Word for word, and with pictures excluded, copy out all the records that follow.

[Opening Exercise input section]

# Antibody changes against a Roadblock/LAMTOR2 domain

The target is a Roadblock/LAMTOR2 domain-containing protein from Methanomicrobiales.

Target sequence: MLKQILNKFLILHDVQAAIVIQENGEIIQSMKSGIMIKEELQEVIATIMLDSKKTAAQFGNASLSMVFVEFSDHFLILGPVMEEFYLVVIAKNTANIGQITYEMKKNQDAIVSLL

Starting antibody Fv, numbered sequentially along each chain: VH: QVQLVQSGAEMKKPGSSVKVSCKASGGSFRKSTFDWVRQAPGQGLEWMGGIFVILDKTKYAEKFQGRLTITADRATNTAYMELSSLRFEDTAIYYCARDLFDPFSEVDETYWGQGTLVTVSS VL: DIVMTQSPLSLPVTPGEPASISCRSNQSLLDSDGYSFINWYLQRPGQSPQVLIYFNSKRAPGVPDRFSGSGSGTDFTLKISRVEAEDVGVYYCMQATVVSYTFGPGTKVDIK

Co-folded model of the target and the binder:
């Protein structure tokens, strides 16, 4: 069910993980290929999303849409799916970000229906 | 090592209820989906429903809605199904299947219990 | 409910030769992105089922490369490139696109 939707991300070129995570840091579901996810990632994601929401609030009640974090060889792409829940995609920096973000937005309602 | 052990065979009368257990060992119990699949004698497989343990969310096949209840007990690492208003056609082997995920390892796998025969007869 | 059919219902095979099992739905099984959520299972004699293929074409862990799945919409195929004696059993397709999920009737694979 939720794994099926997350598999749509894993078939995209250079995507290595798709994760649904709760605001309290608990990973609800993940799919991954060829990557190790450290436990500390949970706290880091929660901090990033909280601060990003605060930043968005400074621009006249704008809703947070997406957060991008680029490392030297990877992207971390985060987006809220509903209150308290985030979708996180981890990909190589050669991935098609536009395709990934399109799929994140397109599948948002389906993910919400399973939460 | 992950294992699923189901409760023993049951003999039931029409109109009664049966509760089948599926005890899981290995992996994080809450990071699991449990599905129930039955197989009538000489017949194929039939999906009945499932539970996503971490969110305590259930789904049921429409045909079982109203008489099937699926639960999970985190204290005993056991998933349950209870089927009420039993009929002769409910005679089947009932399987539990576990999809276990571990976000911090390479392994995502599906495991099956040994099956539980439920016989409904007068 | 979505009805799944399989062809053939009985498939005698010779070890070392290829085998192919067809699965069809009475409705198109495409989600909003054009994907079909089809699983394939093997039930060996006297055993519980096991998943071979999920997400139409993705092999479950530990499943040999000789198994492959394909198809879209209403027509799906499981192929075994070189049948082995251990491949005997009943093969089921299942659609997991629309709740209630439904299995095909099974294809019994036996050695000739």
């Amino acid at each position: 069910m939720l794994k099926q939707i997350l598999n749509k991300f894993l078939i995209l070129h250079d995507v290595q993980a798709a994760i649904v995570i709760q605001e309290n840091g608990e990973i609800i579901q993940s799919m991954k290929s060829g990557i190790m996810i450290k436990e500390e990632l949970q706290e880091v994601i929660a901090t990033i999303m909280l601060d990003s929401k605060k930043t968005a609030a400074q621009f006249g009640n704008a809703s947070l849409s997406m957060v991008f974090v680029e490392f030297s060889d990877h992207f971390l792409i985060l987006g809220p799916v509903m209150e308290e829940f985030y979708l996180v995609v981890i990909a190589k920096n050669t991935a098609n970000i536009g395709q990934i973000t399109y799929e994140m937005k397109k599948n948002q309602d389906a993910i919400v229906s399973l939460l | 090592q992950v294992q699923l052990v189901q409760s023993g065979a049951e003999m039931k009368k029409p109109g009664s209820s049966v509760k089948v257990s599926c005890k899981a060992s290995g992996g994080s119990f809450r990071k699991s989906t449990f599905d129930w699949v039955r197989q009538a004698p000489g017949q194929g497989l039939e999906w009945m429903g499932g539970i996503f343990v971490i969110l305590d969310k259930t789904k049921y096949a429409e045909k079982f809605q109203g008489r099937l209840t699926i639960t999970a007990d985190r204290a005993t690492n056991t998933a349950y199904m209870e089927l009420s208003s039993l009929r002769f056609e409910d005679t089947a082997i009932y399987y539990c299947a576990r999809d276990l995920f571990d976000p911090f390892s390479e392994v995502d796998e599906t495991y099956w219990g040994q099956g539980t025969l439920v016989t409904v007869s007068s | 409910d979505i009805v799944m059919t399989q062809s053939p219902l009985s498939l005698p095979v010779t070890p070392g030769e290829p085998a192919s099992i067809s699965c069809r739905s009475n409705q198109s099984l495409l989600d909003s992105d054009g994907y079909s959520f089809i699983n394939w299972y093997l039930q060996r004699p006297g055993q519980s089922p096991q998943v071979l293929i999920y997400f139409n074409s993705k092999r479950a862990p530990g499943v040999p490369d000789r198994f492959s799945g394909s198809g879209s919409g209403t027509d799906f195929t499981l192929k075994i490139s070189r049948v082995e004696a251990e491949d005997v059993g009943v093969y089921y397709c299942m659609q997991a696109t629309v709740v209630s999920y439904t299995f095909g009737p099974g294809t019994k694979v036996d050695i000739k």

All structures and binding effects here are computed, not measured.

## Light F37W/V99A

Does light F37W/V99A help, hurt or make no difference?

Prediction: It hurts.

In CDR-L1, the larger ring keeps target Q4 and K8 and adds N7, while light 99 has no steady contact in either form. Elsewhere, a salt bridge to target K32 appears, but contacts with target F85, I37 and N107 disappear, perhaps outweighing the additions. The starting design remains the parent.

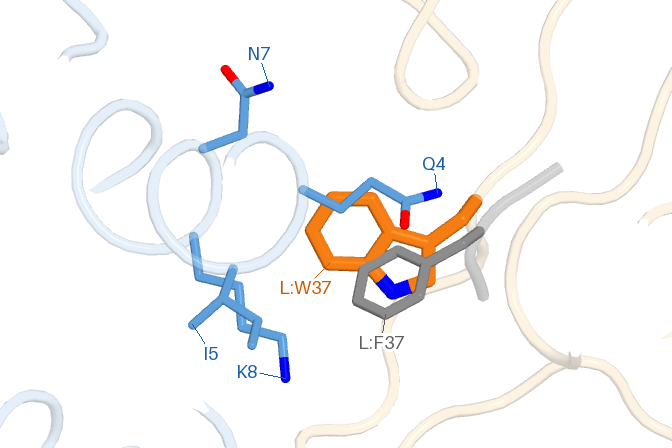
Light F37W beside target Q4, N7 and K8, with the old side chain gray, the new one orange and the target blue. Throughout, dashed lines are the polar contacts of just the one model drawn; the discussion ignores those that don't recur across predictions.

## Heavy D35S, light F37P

[Closing Exercise input section]

**Task result**
# Antibody changes against a Roadblock/LAMTOR2 domain

The target is a Roadblock/LAMTOR2 domain-containing protein from Methanomicrobiales.

Target sequence: MLKQILNKFLILHDVQAAIVIQENGEIIQSMKSGIMIKEELQEVIATIMLDSKKTAAQFGNASLSMVFVEFSDHFLILGPVMEEFYLVVIAKNTANIGQITYEMKKNQDAIVSLL

Starting antibody Fv, numbered sequentially along each chain: VH: QVQLVQSGAEMKKPGSSVKVSCKASGGSFRKSTFDWVRQAPGQGLEWMGGIFVILDKTKYAEKFQGRLTITADRATNTAYMELSSLRFEDTAIYYCARDLFDPFSEVDETYWGQGTLVTVSS VL: DIVMTQSPLSLPVTPGEPASISCRSNQSLLDSDGYSFINWYLQRPGQSPQVLIYFNSKRAPGVPDRFSGSGSGTDFTLKISRVEAEDVGVYYCMQATVVSYTFGPGTKVDIK

Co-folded model of the target and the binder:
């Protein structure tokens, strides 16, 4: 069910993980290929999303849409799916970000229906 | 090592209820989906429903809605199904299947219990 | 409910030769992105089922490369490139696109 939707991300070129995570840091579901996810990632994601929401609030009640974090060889792409829940995609920096973000937005309602 | 052990065979009368257990060992119990699949004698497989343990969310096949209840007990690492208003056609082997995920390892796998025969007869 | 059919219902095979099992739905099984959520299972004699293929074409862990799945919409195929004696059993397709999920009737694979 939720794994099926997350598999749509894993078939995209250079995507290595798709994760649904709760605001309290608990990973609800993940799919991954060829990557190790450290436990500390949970706290880091929660901090990033909280601060990003605060930043968005400074621009006249704008809703947070997406957060991008680029490392030297990877992207971390985060987006809220509903209150308290985030979708996180981890990909190589050669991935098609536009395709990934399109799929994140397109599948948002389906993910919400399973939460 | 992950294992699923189901409760023993049951003999039931029409109109009664049966509760089948599926005890899981290995992996994080809450990071699991449990599905129930039955197989009538000489017949194929039939999906009945499932539970996503971490969110305590259930789904049921429409045909079982109203008489099937699926639960999970985190204290005993056991998933349950209870089927009420039993009929002769409910005679089947009932399987539990576990999809276990571990976000911090390479392994995502599906495991099956040994099956539980439920016989409904007068 | 979505009805799944399989062809053939009985498939005698010779070890070392290829085998192919067809699965069809009475409705198109495409989600909003054009994907079909089809699983394939093997039930060996006297055993519980096991998943071979999920997400139409993705092999479950530990499943040999000789198994492959394909198809879209209403027509799906499981192929075994070189049948082995251990491949005997009943093969089921299942659609997991629309709740209630439904299995095909099974294809019994036996050695000739």
């Amino acid at each position: 069910m939720l794994k099926q939707i997350l598999n749509k991300f894993l078939i995209l070129h250079d995507v290595q993980a798709a994760i649904v995570i709760q605001e309290n840091g608990e990973i609800i579901q993940s799919m991954k290929s060829g990557i190790m996810i450290k436990e500390e990632l949970q706290e880091v994601i929660a901090t990033i999303m909280l601060d990003s929401k605060k930043t968005a609030a400074q621009f006249g009640n704008a809703s947070l849409s997406m957060v991008f974090v680029e490392f030297s060889d990877h992207f971390l792409i985060l987006g809220p799916v509903m209150e308290e829940f985030y979708l996180v995609v981890i990909a190589k920096n050669t991935a098609n970000i536009g395709q990934i973000t399109y799929e994140m937005k397109k599948n948002q309602d389906a993910i919400v229906s399973l939460l | 090592q992950v294992q699923l052990v189901q409760s023993g065979a049951e003999m039931k009368k029409p109109g009664s209820s049966v509760k089948v257990s599926c005890k899981a060992s290995g992996g994080s119990f809450r990071k699991s989906t449990f599905d129930w699949v039955r197989q009538a004698p000489g017949q194929g497989l039939e999906w009945m429903g499932g539970i996503f343990v971490i969110l305590d969310k259930t789904k049921y096949a429409e045909k079982f809605q109203g008489r099937l209840t699926i639960t999970a007990d985190r204290a005993t690492n056991t998933a349950y199904m209870e089927l009420s208003s039993l009929r002769f056609e409910d005679t089947a082997i009932y399987y539990c299947a576990r999809d276990l995920f571990d976000p911090f390892s390479e392994v995502d796998e599906t495991y099956w219990g040994q099956g539980t025969l439920v016989t409904v007869s007068s | 409910d979505i009805v799944m059919t399989q062809s053939p219902l009985s498939l005698p095979v010779t070890p070392g030769e290829p085998a192919s099992i067809s699965c069809r739905s009475n409705q198109s099984l495409l989600d909003s992105d054009g994907y079909s959520f089809i699983n394939w299972y093997l039930q060996r004699p006297g055993q519980s089922p096991q998943v071979l293929i999920y997400f139409n074409s993705k092999r479950a862990p530990g499943v040999p490369d000789r198994f492959s799945g394909s198809g879209s919409g209403t027509d799906f195929t499981l192929k075994i490139s070189r049948v082995e004696a251990e491949d005997v059993g009943v093969y089921y397709c299942m659609q997991a696109t629309v709740v209630s999920y439904t299995f095909g009737p099974g294809t019994k694979v036996d050695i000739k």

All structures and binding effects here are computed, not measured.

## Light F37W/V99A

Does light F37W/V99A help, hurt or make no difference?

Prediction: It hurts.

In CDR-L1, the larger ring keeps target Q4 and K8 and adds N7, while light 99 has no steady contact in either form. Elsewhere, a salt bridge to target K32 appears, but contacts with target F85, I37 and N107 disappear, perhaps outweighing the additions. The starting design remains the parent.

Light F37W beside target Q4, N7 and K8, with the old side chain gray, the new one orange and the target blue. Throughout, dashed lines are the polar contacts of just the one model drawn; the discussion ignores those that don't recur across predictions.

## Heavy D35S, light F37P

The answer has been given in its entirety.